We rejected both of these complaints on the grounds of obvious fair use. Though we rejected their demands, we wanted to make sure they got at least a little promotion for their client, so we tried to use as many Janet Jackson song titles as possible (hopefully this doesn’t draw another takedown demand from them…) in our response:

“It seems like you believe the use of the trademark “Janet Jackson” is reserved all for you, but we were hoping you’d be open to some feedback because your attempt to control every use of the mark is pretty nasty. If you read up on nominative use, you’ll discover that it doesn’t really matter that “Janet Jackson” is used on this site. If you believe there are any other alleged infringements, would you mind submitting a notice again via our trademark form?

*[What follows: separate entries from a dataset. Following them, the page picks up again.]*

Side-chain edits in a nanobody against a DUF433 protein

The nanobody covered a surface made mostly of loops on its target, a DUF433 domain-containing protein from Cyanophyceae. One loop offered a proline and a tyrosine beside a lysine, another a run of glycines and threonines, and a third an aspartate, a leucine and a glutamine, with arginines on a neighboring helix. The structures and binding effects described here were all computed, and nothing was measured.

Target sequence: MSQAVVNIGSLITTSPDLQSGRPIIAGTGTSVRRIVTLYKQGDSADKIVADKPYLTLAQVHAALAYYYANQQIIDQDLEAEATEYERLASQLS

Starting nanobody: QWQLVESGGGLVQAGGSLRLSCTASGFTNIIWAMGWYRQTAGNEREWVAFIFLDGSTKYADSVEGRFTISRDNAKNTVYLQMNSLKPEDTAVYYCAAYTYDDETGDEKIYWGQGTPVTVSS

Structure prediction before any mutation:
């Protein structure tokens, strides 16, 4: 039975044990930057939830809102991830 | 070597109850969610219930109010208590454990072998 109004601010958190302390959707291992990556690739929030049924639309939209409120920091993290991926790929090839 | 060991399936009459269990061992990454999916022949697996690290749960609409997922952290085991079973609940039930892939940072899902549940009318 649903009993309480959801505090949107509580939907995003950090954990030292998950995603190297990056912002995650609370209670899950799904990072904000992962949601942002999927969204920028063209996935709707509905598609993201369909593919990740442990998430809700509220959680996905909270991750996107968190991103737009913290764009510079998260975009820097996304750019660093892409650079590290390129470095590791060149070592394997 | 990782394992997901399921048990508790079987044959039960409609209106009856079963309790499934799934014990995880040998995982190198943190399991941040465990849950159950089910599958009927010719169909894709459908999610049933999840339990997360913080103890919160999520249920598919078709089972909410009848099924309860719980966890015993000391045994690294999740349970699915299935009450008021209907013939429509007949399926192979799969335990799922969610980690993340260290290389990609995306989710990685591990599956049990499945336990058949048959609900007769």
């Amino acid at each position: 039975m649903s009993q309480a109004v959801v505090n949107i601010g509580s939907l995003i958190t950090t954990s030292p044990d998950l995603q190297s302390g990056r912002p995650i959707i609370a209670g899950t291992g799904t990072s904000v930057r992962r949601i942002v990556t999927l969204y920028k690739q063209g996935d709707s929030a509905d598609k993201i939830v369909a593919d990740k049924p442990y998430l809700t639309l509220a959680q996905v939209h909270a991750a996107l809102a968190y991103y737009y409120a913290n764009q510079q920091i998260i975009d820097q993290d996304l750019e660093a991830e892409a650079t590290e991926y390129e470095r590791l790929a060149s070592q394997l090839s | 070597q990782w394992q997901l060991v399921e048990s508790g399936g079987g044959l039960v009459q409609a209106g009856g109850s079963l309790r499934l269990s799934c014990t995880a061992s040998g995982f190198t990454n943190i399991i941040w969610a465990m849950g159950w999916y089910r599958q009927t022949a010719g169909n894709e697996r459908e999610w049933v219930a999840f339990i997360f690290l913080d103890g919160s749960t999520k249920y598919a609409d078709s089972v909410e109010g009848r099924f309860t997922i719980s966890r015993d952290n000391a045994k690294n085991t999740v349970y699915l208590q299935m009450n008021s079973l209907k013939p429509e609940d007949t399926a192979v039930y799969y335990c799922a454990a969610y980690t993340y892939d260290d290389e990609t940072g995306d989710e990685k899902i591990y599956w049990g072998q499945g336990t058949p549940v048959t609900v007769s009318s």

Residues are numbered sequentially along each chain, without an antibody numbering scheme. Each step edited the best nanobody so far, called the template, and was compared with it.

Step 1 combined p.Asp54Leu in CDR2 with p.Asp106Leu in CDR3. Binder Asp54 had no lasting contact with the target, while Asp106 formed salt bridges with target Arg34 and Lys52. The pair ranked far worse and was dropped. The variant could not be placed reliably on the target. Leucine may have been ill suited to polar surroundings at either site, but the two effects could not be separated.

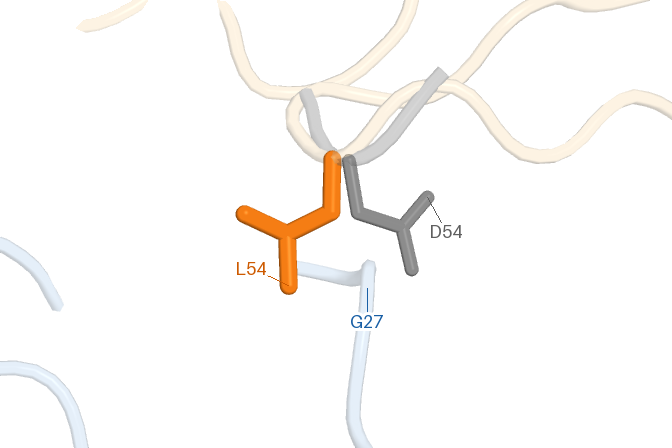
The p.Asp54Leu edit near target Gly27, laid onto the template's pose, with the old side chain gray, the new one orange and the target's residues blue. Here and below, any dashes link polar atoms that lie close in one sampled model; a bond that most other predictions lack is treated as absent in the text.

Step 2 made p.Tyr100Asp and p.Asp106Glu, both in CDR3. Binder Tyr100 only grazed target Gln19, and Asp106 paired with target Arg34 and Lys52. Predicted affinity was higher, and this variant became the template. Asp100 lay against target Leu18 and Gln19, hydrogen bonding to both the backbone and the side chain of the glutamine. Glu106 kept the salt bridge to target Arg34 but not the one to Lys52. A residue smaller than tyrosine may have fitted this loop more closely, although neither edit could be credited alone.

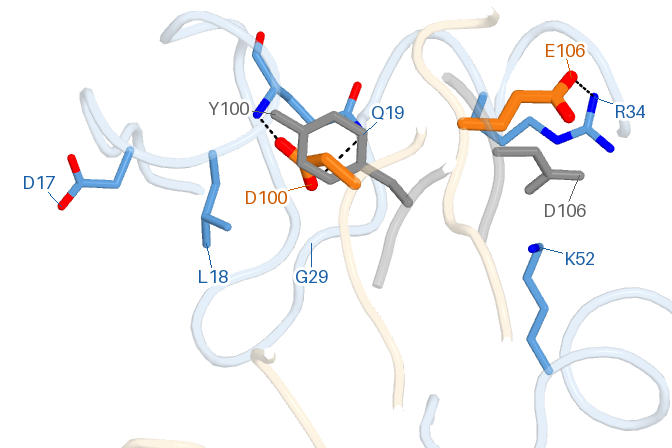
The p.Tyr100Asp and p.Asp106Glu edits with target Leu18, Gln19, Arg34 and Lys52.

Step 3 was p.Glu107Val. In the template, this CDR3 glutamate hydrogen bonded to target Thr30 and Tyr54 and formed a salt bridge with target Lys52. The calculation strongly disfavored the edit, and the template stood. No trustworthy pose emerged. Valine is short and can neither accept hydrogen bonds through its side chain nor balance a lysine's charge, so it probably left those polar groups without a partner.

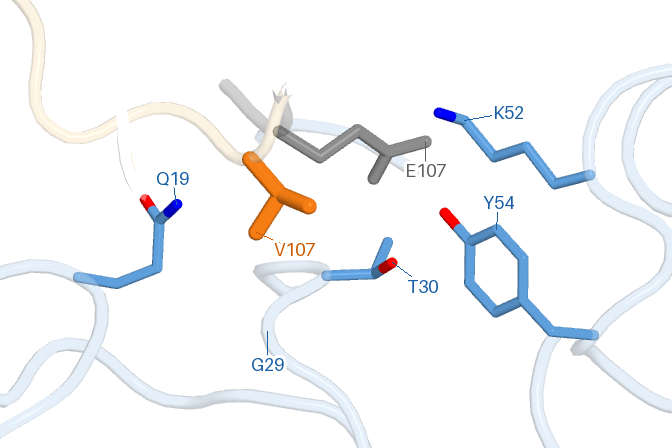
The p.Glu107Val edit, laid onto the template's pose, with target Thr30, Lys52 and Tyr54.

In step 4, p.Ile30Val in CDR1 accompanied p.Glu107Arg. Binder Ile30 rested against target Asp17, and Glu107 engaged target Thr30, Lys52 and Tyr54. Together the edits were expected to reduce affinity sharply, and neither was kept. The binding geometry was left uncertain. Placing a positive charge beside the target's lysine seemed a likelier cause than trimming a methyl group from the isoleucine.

http://automattic.com/trademark-policy/

So excited to work with you going forward.”

 

Bikram: (Not So) Hot Yoga

Over the years, founder of Bikram Yoga, Bikram Choudhury, has been under considerable public scrutiny for alleged sexual harassment. In what we believe was an attempt to censor critical speech, several different individuals (supposedly) submitted five DMCA notices against a single blog post that touched on these accusations. After we rejected the first four DMCA notices because we had good reason to believe that they were not the rightful authors of the content,  the fifth was submitted by a lawyer claiming to represent Bikram Choudhury. In his notice, he alleged that Mr. Choudhury’s name and photo were used in violation of his copyrights and the law. We rejected the final notice because his name is not copyrightable and we believed that the photo fell under fair use.